= Drug Master File =

Document in the pharmaceutical industry

Drug Master File or DMF is a document prepared by a pharmaceutical manufacturer and submitted solely at its discretion to the appropriate regulatory authority in the intended drug market. There is no regulatory requirement to file a DMF. However, the document provides the regulatory authority with confidential, detailed information about facilities, processes, or articles used in the manufacturing, processing, packaging, and storing of one or more human drugs. Typically, a DMF is filed when two or more firms work in partnership on developing or manufacturing a drug product. The DMF filing allows a firm to protect its intellectual property from its partner while complying with regulatory requirements for disclosure of processing details.

== Description ==

Drug Master File (DMF) is a document containing complete information on an Active Pharmaceutical Ingredient (API) or finished drug dosage form. It is known as European Drug Master File (EDMF) or Active Substance Master File (ASMF) and US-Drug Master file (US-DMF) in Europe and United States respectively.

== DMFs in the United States ==
In the United States, DMFs are submitted to the Food and Drug Administration (FDA). The Main Objective of the DMF is to support regulatory requirements and to prove the quality, safety and efficacy of the medicinal product for obtaining an Investigational New Drug Application (IND), a New Drug Application (NDA), As an Abbreviated New Drug Application (ANDA), another DMF, or an Export Application.
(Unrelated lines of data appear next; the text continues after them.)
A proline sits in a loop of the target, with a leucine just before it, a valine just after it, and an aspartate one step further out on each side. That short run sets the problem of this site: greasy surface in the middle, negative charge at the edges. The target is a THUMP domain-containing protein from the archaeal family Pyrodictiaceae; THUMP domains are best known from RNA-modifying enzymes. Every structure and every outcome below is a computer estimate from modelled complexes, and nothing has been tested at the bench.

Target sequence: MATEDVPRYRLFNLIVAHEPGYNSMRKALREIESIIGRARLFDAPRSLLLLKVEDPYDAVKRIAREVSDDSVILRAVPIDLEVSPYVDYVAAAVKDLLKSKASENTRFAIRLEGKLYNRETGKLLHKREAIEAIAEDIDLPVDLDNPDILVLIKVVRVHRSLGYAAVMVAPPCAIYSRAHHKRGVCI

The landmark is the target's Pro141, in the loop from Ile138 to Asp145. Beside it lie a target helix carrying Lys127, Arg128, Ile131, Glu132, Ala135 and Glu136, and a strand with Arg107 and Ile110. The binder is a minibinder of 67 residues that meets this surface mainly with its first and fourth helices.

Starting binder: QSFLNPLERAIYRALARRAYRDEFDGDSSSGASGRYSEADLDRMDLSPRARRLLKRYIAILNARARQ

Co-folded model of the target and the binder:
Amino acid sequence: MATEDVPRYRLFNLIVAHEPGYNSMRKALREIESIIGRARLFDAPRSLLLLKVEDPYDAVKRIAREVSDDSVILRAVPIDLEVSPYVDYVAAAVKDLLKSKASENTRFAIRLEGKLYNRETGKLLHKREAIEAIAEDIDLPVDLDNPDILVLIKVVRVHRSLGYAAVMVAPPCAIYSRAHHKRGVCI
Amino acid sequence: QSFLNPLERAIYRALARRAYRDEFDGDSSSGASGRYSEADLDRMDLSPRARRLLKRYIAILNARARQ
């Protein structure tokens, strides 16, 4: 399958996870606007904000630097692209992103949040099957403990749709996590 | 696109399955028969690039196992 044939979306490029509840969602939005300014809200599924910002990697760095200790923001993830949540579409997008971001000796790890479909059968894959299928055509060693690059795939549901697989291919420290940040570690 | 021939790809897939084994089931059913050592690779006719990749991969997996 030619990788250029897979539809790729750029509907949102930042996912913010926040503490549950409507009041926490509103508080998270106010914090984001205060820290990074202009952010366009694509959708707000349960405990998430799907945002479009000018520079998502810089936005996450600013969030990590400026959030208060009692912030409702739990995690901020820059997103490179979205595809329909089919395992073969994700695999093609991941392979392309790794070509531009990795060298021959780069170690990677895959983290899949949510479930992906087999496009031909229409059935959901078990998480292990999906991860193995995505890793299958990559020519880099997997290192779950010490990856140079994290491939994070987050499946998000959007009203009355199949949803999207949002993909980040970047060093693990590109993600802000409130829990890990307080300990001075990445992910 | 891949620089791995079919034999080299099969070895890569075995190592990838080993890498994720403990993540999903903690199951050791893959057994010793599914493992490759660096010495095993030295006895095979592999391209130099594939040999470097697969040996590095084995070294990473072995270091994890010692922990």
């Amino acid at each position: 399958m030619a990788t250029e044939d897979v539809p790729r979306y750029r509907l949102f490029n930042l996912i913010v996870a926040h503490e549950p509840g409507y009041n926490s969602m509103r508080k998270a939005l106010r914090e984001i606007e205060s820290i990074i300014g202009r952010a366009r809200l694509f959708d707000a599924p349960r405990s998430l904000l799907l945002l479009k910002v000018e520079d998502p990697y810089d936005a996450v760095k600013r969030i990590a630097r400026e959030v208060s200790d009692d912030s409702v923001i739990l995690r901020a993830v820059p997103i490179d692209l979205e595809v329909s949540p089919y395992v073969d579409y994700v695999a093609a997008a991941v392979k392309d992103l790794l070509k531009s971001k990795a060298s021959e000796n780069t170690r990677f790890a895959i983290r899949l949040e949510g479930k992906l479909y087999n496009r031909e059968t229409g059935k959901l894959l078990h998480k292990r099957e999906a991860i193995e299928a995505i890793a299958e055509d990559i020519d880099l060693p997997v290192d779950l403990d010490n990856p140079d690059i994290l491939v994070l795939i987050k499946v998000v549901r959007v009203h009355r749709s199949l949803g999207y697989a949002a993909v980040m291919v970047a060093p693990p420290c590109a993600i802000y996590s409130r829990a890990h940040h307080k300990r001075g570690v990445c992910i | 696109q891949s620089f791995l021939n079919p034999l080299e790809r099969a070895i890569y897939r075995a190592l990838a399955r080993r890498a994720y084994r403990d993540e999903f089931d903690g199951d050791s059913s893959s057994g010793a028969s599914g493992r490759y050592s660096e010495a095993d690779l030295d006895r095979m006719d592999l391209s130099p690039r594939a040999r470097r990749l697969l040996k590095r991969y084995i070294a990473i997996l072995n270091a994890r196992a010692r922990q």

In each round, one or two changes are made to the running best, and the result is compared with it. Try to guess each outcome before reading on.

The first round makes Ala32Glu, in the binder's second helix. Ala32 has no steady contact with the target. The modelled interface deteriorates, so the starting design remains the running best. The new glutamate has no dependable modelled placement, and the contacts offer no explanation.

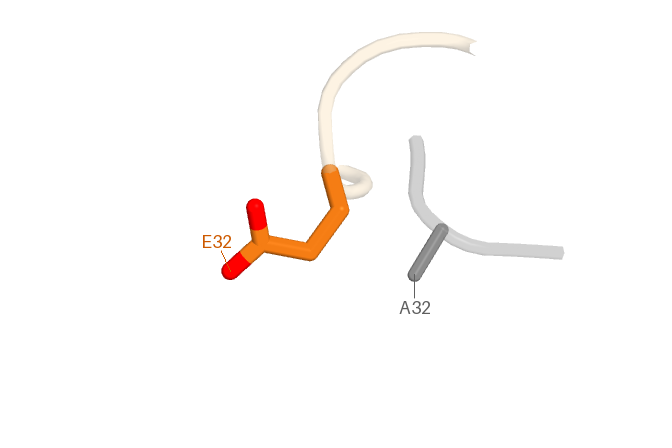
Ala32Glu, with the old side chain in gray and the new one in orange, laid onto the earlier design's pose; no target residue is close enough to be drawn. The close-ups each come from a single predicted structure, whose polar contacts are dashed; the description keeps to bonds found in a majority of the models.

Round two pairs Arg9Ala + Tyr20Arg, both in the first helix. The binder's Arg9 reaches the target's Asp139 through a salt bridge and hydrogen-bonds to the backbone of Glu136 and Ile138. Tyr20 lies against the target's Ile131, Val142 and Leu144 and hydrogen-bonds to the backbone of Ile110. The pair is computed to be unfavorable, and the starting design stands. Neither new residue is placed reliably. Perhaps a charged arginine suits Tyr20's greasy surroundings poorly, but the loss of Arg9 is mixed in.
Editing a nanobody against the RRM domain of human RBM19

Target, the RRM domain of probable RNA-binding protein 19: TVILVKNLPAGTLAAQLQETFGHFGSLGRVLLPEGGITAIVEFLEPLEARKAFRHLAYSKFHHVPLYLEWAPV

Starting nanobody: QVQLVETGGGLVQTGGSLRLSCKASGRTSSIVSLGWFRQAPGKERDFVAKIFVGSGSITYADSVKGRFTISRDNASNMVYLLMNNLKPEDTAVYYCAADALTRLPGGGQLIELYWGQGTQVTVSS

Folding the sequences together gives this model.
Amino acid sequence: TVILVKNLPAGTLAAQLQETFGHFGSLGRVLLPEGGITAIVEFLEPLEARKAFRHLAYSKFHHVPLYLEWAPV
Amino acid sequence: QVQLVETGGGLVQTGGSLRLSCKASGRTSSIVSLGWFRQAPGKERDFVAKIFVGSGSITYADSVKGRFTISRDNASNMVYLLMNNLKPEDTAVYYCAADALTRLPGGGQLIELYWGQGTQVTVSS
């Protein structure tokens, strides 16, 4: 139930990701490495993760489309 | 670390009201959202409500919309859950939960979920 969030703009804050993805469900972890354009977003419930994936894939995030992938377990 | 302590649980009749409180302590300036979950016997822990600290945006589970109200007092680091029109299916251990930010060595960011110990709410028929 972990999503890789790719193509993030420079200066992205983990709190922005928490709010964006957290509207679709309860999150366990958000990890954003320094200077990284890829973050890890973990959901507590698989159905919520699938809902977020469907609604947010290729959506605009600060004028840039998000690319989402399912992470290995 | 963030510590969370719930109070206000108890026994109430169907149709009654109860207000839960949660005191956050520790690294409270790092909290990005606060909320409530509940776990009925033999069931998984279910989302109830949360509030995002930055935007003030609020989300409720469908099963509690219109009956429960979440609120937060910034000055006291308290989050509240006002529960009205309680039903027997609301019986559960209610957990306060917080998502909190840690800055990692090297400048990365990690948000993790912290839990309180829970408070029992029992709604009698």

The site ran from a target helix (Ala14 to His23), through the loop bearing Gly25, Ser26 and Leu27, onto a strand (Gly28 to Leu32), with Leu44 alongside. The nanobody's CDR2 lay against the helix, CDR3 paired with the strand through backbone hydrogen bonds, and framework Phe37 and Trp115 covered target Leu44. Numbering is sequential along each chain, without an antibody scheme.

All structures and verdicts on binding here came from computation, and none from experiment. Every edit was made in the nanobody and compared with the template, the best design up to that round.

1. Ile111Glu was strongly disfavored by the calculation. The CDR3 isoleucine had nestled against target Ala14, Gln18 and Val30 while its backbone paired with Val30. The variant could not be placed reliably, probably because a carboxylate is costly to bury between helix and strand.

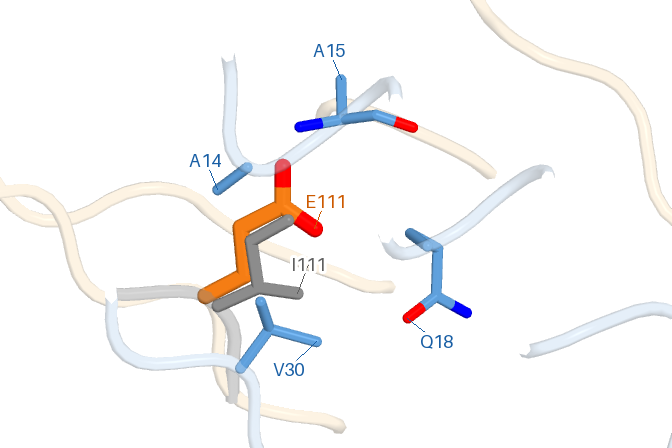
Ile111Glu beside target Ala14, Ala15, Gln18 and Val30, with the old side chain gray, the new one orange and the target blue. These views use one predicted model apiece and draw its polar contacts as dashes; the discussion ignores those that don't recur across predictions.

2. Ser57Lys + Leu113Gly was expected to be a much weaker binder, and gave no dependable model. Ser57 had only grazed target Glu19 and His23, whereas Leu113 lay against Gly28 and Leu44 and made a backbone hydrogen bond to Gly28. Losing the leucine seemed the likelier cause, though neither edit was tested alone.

In United States there are 5 types of Drug Master file:

- Type I Manufacturing Site, Facilities, Operating Procedures and Personnel

- Type II Drug Substance, Drug Substance Intermediate, and Material Used in Their Preparation, or Drug Product

- Type III Packaging Material

- Type IV Excipient, Colorant, Flavor, Essence, or Material Used in Their Preparation

- Type V FDA Accepted Reference Information

== DMFs in Europe ==

The content and the format for drug master file used in United States differs from that used in European Countries to obtain market authorization (MA). The Main Objective of the EDMF is to support regulatory requirements of a medicinal product to prove its quality, safety and efficacy. This helps to obtain a Marketing Authorisation grant.